Piper Sandler became a FIG powerhouse through its 2020 merger with Sandler O'Neill, which was the premier community bank M&A advisor. The combined firm now covers the full FIG spectrum with particular strength in depository institutions and fintech. Piper Sandler's FIG group is widely regarded as one of the most active deal teams in the industry by transaction count.
Hovde Group, D.A. Davidson, and Janney Montgomery Scott round out the specialist tier, focusing primarily on community and regional bank M&A with strong regional coverage networks.
| Dimension | Bulge Bracket | Elite Boutique | FIG Specialist |
|---|---|---|---|
| FIG team size | 30-60+ | 10-25 | Entire firm (50-200+) |
| Typical deal size | $1B+ | $500M+ | $50M to $5B |
| Product offering | M&A + capital markets + lending | M&A advisory only | M&A + capital markets (bank debt) |
| Client base | G-SIBs, large regionals, insurance | Large/mid-cap FIG M&A | Community, regional, mid-cap banks |
| Research coverage | Broad (50-100 names) | Minimal/none | Deep (200-500+ names) |
| Deal volume (annual) | 5-15 FIG M&A | 3-10 FIG M&A | 20-50+ FIG M&A |
| Key advantage | Balance sheet, global reach | Independent advice, senior access | Relationship depth, deal volume |
How Platform Type Affects Your Career
Your choice of FIG platform has direct implications for skill development and exits.
Bulge bracket FIG develops the broadest analytical toolkit. You will work across sub-sectors, build complex models for large transactions, and gain exposure to capital markets execution alongside M&A advisory. Exit opportunities include mega-fund and upper-middle-market PE, corporate development at the largest financial institutions, and hedge fund roles. Goldman Sachs or JPMorgan FIG can place you at firms like KKR, Apollo, or Warburg Pincus in ways that specialist firms typically cannot.
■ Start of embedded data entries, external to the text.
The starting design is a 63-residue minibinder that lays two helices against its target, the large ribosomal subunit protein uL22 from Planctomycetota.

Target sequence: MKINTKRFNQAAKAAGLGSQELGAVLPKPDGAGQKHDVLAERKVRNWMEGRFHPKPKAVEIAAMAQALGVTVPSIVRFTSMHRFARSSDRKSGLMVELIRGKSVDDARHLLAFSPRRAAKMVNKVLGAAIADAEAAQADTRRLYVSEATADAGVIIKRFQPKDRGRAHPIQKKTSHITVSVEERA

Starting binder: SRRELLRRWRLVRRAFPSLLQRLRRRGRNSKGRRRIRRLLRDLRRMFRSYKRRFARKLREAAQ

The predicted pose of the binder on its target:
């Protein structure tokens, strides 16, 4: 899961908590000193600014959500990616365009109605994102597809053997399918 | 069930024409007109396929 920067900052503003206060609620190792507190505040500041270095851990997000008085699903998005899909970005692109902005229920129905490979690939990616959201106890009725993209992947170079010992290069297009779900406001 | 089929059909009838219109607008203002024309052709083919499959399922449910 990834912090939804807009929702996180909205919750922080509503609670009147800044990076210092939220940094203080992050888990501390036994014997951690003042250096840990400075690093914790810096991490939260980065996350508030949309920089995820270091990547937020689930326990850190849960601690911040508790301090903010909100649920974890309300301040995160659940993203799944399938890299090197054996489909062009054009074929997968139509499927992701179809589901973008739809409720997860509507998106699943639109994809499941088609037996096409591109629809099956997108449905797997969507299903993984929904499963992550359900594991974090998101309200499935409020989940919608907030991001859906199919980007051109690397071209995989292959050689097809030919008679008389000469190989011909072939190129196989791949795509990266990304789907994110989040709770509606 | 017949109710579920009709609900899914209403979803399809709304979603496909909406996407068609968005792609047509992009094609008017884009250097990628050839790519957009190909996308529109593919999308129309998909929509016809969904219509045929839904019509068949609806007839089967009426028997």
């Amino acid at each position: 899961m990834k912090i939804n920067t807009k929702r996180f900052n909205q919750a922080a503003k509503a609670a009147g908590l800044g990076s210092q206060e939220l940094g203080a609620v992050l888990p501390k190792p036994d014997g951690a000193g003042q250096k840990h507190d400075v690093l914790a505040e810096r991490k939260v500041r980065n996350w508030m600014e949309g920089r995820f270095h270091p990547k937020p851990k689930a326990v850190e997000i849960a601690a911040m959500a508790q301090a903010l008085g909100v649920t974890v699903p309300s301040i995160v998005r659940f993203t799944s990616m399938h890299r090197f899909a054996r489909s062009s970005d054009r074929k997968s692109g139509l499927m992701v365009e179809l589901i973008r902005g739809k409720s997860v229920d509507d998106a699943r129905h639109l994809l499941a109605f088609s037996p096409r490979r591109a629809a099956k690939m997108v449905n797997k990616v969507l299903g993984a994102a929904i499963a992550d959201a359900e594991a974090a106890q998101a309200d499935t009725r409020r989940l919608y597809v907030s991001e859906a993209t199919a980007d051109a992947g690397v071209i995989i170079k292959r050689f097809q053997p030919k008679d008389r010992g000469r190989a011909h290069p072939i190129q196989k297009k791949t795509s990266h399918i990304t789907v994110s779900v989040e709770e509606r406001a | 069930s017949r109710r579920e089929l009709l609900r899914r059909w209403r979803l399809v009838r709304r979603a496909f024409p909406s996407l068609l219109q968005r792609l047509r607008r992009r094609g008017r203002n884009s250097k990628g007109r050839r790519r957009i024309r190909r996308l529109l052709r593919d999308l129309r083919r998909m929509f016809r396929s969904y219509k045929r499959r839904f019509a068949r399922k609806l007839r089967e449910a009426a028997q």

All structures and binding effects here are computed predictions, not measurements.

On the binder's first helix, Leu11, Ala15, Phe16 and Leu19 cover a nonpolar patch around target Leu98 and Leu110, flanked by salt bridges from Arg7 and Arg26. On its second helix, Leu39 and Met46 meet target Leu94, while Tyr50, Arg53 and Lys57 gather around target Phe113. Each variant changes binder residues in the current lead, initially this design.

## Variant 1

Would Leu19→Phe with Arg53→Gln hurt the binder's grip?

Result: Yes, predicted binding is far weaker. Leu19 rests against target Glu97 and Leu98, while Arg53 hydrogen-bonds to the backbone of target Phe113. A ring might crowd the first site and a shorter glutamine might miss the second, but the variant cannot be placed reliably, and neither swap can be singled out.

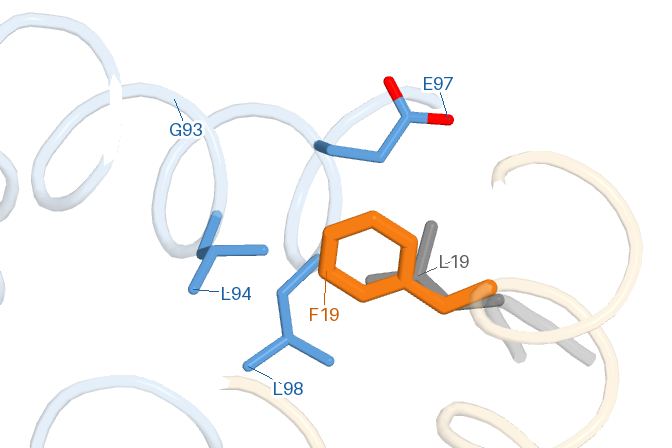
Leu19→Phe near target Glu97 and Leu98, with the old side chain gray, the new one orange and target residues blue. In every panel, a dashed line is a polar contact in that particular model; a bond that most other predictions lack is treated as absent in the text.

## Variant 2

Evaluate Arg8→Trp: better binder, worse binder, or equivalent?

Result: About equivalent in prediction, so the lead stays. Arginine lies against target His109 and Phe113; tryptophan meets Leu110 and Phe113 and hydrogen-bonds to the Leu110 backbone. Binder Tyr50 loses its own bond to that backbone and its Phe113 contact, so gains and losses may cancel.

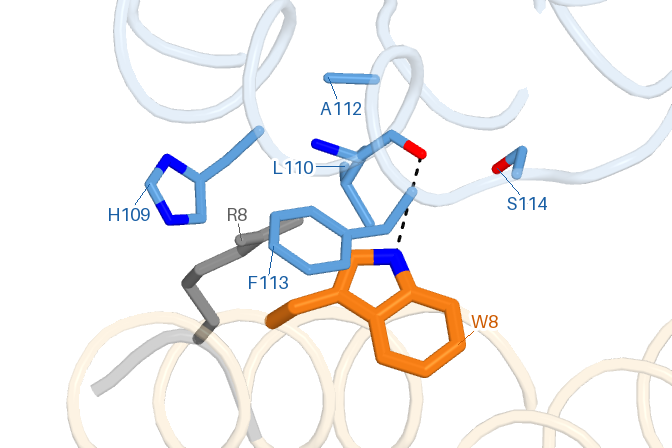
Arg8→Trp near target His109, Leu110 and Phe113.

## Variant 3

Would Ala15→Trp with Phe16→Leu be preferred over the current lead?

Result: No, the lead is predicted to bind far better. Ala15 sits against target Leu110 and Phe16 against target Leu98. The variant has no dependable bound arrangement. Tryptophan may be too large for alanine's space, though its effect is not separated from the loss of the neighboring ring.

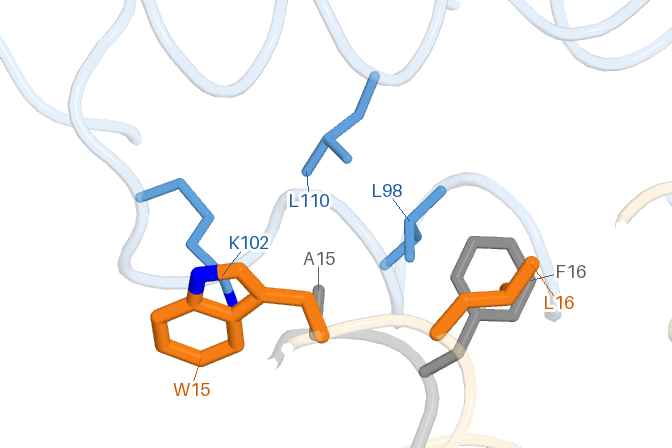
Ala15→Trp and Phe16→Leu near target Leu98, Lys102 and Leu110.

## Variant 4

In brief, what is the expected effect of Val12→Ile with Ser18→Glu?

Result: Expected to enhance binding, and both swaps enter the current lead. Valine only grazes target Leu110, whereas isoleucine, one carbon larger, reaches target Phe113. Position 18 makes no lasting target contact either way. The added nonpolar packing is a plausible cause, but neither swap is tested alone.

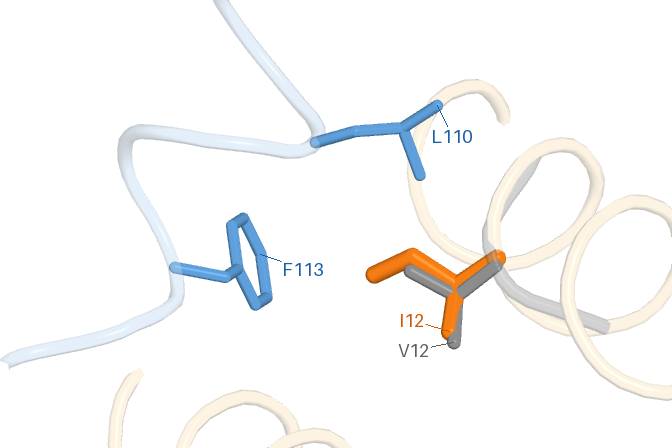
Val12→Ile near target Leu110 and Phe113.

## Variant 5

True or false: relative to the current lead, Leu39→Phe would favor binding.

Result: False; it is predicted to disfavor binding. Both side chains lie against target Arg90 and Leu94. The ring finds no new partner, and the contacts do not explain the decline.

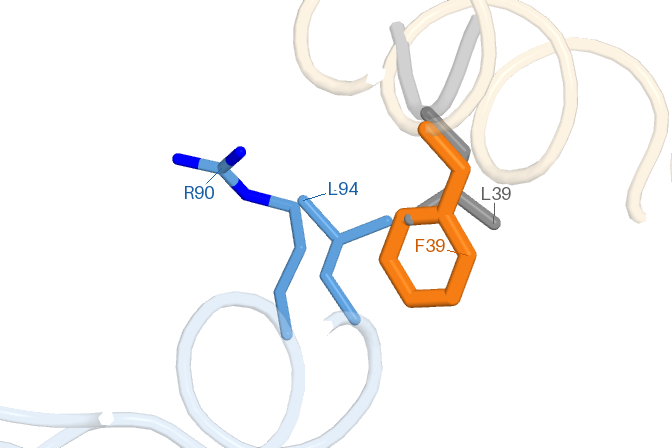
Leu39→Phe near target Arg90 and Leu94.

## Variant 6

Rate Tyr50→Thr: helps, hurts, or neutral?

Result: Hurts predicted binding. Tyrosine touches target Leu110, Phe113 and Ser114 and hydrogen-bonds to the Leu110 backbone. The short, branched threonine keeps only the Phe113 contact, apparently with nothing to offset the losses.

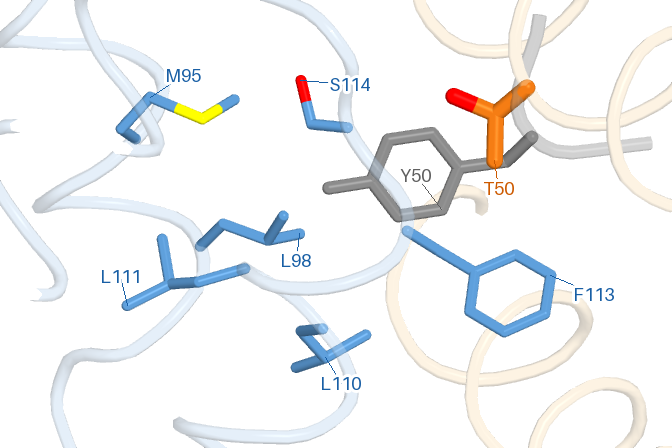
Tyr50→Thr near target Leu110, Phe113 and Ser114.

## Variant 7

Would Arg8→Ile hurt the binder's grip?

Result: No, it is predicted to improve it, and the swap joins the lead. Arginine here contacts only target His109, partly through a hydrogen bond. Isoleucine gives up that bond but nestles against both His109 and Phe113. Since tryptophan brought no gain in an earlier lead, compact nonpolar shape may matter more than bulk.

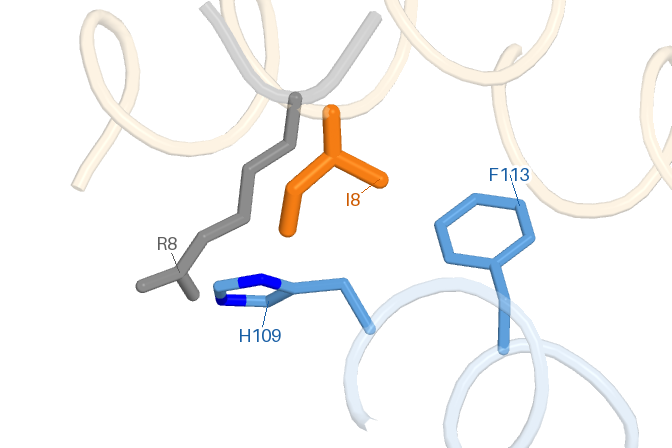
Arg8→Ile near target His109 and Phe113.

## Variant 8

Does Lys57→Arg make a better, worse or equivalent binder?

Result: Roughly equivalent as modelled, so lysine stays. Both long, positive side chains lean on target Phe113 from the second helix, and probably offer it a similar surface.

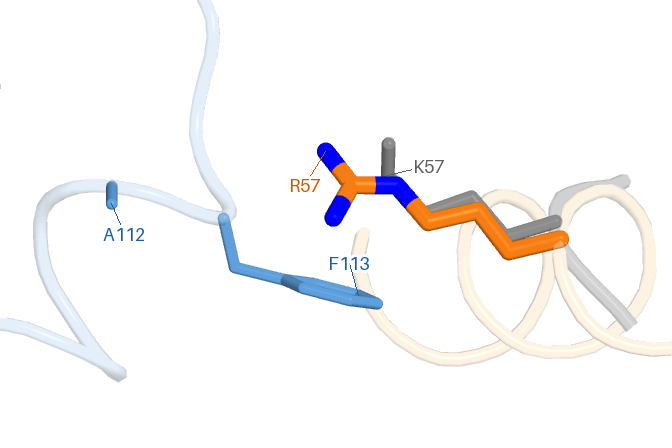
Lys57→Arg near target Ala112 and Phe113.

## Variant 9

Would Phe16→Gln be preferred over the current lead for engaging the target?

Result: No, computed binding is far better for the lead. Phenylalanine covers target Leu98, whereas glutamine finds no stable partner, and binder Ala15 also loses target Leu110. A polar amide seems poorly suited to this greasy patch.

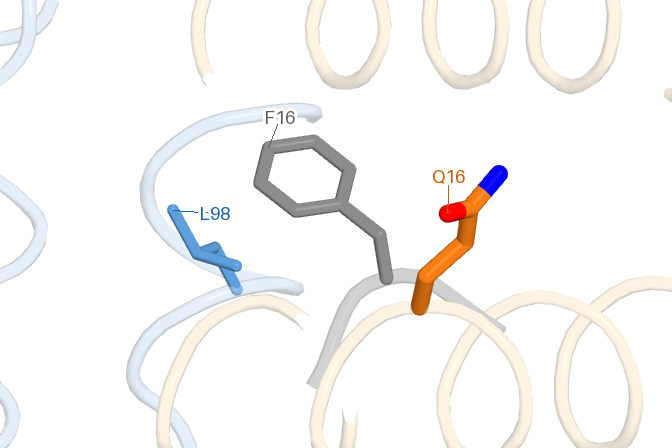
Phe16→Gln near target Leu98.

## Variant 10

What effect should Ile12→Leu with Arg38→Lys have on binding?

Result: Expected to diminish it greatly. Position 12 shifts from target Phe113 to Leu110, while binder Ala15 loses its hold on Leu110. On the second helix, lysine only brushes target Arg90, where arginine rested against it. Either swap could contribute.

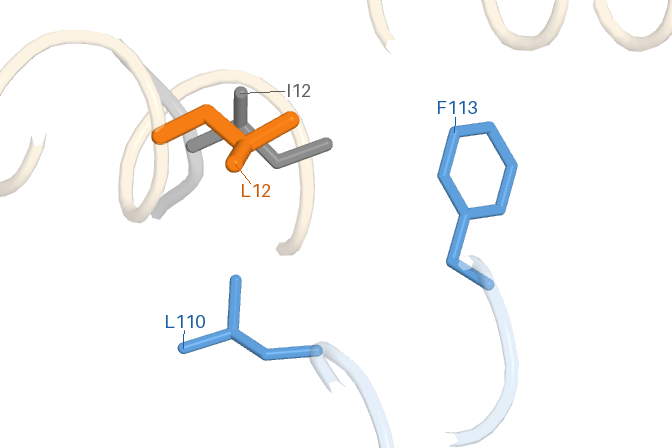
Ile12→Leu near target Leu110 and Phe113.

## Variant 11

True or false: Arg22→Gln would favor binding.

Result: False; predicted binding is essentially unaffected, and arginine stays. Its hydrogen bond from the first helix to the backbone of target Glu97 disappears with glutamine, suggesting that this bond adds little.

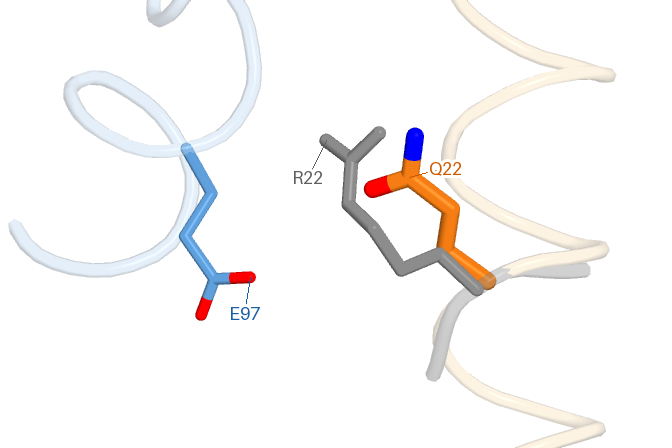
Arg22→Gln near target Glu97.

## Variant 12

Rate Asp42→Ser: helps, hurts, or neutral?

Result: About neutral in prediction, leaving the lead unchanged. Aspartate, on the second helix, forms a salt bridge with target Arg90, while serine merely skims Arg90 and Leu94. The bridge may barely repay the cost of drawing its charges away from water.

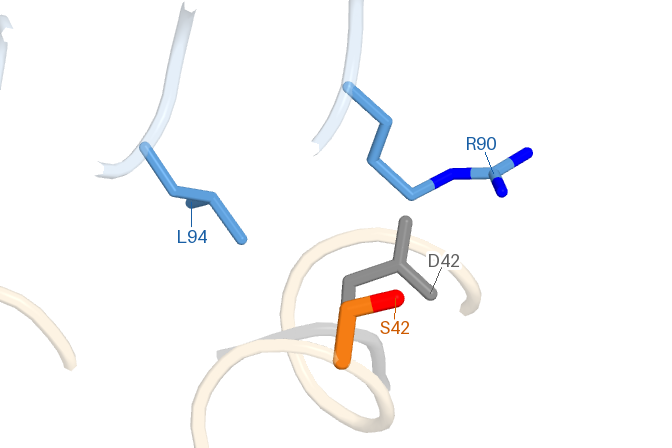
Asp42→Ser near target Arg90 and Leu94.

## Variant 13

Elite boutique FIG develops deep advisory skills with more senior exposure. You will work on fewer but often more complex transactions, with more direct involvement in client strategy discussions. Exits are strong for M&A-focused PE and advisory roles, though the lack of capital markets exposure may be a gap for some buy-side roles.
FIG specialist develops the deepest sector expertise and highest deal volume. An analyst at KBW or Piper Sandler may close 5-10+ transactions in two years, compared to 2-4 at a bulge bracket. This volume builds pattern recognition and execution skills that are highly valued at FIG-focused PE firms (JC Flowers, Lightyear Capital, Stone Point Capital, Corsair Capital), bank corporate development, and FIG-specific hedge funds. The tradeoff is that exits outside of FIG are narrower: a KBW analyst is superbly positioned for FIG-related roles but may face questions about breadth from generalist funds.
The three-tier framework above is largely an American phenomenon, driven by the US having over 4,300 banks and steady community bank M&A. In Europe, where banking systems are far more concentrated, the FIG specialist niche barely exists. European FIG advisory is led by bulge brackets with strong local presence (UBS, Deutsche Bank, Barclays) and by firms like Rothschild & Co and Mediobanca that have built decades-deep relationships with European bank boards. For candidates at global bulge brackets, this means your FIG work may span both US community bank consolidation and European cross-border mandates like UniCredit's pursuit of Commerzbank or BBVA's $13.1 billion bid for Sabadell.